In 2018, USDA-ARS initiated the Breeding Insight program at Cornell University to make genomics-enabled breeding a reality for crops such as alfalfa.The goal is to develop universal SNP markers that can be used for genotyping any alfalfa population at low cost with a rapid turn-around time. Additionally, the aim is to reduce the burden on breeders to learn new methods for analysis of genome data by providing genotypic data associated with phenotypic data from the breeding program for making plant selections and to accelerate breeding efforts. To develop the SNP markers, a panel of 40 diverse alfalfa plants was assembled including elite parents from public and private breeding programs. The genome of each plant was sequenced and mapped to a reference alfalfa genome sequence. An initial set of 3,000 markers was identified that was evenly distributed across the chromosomes, and an additional set of 3,000 markers targeting regions with low marker coverage from the initial set is currently under development. The platform for detecting the SNPs is the DArTag technology in which the regions of DNA containing the SNPs are amplified by PCR and then sequenced to identify the polymorphisms present.
The markers were tested with a very broad array of alfalfa plants from breeding programs, perennial Medicago species, and M. sativa subspecies.
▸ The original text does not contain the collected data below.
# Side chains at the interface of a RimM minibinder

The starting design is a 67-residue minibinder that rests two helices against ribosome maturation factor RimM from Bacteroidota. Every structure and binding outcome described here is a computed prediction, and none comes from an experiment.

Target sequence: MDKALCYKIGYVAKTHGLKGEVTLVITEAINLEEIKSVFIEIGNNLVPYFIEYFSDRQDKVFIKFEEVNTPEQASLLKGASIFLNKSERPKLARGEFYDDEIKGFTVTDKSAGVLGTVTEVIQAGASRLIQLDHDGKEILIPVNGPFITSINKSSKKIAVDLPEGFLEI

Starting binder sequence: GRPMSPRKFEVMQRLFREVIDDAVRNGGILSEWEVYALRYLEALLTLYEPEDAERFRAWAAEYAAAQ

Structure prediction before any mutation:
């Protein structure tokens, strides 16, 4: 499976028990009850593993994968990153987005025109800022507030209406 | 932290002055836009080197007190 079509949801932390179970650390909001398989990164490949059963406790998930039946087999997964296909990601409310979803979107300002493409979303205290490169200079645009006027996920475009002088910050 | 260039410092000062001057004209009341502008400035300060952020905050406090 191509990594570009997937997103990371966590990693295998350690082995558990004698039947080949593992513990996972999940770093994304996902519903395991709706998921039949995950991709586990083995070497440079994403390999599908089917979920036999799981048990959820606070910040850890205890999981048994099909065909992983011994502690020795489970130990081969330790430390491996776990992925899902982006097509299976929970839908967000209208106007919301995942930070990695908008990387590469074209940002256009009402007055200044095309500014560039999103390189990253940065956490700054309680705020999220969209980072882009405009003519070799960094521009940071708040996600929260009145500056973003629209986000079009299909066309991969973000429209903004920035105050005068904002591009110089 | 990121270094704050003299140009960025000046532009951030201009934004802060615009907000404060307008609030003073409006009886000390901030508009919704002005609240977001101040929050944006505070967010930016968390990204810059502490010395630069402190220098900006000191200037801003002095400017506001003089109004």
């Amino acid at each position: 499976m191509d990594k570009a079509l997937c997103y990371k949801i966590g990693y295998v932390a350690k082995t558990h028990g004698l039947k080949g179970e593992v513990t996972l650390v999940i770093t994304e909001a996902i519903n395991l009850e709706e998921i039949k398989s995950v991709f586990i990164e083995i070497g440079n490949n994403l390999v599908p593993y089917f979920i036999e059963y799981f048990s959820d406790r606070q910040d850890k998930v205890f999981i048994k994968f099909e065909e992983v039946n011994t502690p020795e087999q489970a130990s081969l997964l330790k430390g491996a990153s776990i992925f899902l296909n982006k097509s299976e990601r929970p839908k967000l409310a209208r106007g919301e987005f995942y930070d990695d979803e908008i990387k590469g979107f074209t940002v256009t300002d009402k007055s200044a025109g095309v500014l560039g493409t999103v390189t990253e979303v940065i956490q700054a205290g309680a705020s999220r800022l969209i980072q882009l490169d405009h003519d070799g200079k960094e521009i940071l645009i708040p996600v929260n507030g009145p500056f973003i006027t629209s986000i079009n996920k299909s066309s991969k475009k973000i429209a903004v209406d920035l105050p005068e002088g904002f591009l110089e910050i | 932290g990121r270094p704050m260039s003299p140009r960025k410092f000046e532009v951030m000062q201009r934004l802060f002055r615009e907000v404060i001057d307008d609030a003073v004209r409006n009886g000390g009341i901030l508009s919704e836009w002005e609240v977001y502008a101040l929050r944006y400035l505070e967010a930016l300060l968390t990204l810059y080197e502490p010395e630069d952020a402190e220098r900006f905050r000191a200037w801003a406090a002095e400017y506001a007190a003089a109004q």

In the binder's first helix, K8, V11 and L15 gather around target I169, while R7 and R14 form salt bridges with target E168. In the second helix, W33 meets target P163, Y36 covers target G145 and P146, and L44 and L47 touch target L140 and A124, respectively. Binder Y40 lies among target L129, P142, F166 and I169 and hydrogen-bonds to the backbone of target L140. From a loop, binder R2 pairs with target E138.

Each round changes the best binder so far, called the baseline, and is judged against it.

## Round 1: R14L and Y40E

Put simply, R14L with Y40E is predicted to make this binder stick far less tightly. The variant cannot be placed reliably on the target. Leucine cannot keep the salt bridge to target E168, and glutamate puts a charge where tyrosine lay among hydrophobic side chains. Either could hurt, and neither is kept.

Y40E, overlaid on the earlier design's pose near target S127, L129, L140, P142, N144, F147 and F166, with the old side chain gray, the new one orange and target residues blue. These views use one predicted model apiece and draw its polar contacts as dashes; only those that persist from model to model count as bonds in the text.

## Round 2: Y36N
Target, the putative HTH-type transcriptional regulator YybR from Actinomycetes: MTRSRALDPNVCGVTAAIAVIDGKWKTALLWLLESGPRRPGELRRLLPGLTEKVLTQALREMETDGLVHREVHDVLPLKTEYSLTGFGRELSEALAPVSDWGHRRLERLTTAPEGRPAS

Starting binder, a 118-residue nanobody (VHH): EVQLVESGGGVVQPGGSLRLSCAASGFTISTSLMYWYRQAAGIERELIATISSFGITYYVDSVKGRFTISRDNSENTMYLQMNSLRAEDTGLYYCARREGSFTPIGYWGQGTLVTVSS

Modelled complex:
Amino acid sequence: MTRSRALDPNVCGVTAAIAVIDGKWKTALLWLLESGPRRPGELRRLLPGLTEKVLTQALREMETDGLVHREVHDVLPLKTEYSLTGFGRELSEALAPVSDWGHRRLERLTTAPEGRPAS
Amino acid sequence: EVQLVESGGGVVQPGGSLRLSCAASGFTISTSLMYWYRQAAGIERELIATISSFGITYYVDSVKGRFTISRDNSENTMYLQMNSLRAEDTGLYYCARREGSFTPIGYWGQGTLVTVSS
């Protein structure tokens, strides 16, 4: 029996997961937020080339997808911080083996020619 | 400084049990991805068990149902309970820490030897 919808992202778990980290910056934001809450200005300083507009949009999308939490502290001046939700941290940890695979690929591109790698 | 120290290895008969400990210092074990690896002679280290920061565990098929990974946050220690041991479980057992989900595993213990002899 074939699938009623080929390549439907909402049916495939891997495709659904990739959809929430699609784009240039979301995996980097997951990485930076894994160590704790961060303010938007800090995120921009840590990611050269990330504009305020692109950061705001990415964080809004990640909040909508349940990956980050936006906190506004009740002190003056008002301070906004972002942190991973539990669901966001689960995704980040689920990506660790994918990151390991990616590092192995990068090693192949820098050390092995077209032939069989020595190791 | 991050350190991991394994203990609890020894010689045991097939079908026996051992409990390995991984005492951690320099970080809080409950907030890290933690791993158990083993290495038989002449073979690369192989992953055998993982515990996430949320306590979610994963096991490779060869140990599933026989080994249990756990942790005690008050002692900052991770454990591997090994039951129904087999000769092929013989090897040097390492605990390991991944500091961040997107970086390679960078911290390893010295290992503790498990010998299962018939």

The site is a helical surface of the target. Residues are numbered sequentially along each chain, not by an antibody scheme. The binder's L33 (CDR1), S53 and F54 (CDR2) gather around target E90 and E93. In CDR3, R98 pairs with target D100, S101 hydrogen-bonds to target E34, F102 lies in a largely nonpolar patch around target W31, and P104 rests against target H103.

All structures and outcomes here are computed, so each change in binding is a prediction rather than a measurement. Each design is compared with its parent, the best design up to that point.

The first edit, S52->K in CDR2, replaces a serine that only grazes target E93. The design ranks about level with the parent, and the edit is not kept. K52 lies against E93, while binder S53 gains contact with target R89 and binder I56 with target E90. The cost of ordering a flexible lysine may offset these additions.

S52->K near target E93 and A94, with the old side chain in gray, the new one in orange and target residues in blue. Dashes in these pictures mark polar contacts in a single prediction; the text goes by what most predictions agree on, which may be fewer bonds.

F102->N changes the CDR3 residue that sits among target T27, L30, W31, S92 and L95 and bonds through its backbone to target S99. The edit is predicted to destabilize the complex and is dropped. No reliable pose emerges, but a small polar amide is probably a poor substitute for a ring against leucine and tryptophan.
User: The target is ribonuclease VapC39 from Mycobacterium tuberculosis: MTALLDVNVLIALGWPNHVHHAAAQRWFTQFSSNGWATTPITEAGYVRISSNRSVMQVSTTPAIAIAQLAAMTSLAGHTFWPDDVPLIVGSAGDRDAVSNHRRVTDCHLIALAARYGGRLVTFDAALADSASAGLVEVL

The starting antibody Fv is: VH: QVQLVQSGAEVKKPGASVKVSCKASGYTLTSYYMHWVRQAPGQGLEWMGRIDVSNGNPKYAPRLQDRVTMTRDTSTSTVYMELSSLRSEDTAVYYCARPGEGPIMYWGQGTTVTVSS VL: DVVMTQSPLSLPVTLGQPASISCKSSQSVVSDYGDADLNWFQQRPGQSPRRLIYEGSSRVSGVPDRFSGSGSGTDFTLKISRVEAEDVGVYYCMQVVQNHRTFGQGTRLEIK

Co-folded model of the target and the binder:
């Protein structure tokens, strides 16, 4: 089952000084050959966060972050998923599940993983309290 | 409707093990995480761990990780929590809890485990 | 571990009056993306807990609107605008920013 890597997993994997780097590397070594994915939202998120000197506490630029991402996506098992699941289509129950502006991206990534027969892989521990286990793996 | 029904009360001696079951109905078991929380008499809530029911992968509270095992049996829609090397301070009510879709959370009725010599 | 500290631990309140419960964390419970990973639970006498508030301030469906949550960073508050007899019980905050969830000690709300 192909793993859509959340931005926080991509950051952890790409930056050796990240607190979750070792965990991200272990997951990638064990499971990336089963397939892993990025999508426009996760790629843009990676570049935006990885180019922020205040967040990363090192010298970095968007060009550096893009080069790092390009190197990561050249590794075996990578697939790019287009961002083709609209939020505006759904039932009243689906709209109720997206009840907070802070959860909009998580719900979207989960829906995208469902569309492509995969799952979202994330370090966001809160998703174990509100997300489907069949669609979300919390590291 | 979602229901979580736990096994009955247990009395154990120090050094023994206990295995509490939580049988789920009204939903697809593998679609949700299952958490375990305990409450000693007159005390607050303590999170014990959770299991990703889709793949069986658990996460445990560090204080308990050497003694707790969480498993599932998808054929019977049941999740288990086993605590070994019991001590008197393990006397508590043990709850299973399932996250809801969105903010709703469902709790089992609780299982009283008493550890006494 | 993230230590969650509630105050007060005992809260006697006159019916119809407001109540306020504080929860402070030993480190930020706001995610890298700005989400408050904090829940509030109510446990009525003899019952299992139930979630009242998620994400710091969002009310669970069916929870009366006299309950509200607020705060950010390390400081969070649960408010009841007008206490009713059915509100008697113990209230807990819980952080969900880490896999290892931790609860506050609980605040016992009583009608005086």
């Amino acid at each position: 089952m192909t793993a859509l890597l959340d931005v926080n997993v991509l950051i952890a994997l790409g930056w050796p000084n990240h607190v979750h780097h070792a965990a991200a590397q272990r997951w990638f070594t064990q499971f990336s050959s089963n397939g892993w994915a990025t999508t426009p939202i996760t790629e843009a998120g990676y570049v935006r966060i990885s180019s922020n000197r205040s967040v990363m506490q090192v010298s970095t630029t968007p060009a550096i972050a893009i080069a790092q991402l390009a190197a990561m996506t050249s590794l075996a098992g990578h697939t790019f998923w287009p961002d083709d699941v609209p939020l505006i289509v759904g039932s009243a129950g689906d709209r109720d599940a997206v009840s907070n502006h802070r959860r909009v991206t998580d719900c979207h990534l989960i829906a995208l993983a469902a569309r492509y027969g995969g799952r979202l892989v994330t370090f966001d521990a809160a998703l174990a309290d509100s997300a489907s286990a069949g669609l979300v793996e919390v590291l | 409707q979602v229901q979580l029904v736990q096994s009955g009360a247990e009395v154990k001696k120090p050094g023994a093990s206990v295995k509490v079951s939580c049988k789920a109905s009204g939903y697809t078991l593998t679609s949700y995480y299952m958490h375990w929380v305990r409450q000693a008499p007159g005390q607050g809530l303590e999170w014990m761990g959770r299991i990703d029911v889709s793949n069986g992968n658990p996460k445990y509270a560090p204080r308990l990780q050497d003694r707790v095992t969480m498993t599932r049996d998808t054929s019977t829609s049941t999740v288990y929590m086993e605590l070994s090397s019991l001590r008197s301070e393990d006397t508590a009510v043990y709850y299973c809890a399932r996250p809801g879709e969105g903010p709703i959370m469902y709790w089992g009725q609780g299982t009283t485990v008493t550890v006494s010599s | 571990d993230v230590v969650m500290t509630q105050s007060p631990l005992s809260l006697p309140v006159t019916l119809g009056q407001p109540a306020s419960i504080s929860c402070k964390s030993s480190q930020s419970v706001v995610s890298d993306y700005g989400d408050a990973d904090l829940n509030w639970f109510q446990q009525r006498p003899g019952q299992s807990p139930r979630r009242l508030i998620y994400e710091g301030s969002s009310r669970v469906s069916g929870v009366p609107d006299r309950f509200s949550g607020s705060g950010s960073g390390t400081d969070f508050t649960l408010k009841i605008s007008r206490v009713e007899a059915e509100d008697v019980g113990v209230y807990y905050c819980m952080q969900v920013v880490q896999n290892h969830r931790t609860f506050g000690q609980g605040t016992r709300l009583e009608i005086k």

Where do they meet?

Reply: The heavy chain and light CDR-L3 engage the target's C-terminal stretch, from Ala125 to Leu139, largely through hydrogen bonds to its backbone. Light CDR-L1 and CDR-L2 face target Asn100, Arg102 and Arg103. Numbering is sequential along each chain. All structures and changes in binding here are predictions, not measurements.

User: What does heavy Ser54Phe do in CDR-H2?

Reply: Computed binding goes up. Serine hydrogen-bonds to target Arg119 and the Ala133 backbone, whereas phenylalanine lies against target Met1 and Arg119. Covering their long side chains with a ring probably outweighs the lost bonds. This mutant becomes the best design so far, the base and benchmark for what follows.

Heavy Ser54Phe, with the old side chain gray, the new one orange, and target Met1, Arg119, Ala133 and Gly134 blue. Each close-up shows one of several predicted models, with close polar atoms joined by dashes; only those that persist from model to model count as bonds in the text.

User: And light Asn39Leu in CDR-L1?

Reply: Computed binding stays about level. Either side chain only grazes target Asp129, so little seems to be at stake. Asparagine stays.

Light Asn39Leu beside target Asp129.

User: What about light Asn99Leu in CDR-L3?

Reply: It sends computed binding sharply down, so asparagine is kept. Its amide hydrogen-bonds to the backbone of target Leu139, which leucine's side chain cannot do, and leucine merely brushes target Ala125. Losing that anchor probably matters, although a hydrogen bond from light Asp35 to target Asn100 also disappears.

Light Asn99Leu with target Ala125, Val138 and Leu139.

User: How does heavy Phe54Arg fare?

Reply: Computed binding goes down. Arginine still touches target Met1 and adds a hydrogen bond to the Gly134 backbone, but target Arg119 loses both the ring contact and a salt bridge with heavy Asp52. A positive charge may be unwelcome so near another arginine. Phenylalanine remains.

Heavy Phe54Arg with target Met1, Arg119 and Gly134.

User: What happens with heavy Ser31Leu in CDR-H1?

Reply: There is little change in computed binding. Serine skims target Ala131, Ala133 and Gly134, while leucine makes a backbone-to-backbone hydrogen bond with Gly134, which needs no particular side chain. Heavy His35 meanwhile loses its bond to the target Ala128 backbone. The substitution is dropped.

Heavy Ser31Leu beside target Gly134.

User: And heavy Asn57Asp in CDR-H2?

The markers successfully identified different alfalfa populations selected for salt tolerance and drought tolerance from non-selected plants (Figure 1). The markers were also used to map resistance to Aphanomyces root rot, and the results agreed with those obtained using GBS, narrowing the chromosomal region containing the genes involved in disease resistance.
To support use of the SNP markers, Breeding Insight is developing analysis tools to generate the genotypic calls and estimate marker and trait associations based on phenotyping and genotyping results. The full Alfalfa Breeder’s Toolbox will encompass alfalfa genome sequence data, SNP marker information, gene annotation and conditions under which those genes are expressed, and identification of chromosomal regions associated with specific traits. These tools will allow a breeder to select plants with the most favorable set of genes while avoiding unfavorable genes having negative impacts on desired traits such as forage yield and quality. The ability to use genomic data will shorten the response time for developing new cultivars with new traits or when new market needs emerge.
A version of this story appeared in the August 2022 edition of Forage Focus, a newsletter by the Midwest Forage Association.
Deborah A. Samac is a Research Plant Pathologist with the U.S. Department of Agriculture’s Agricultural Research Service.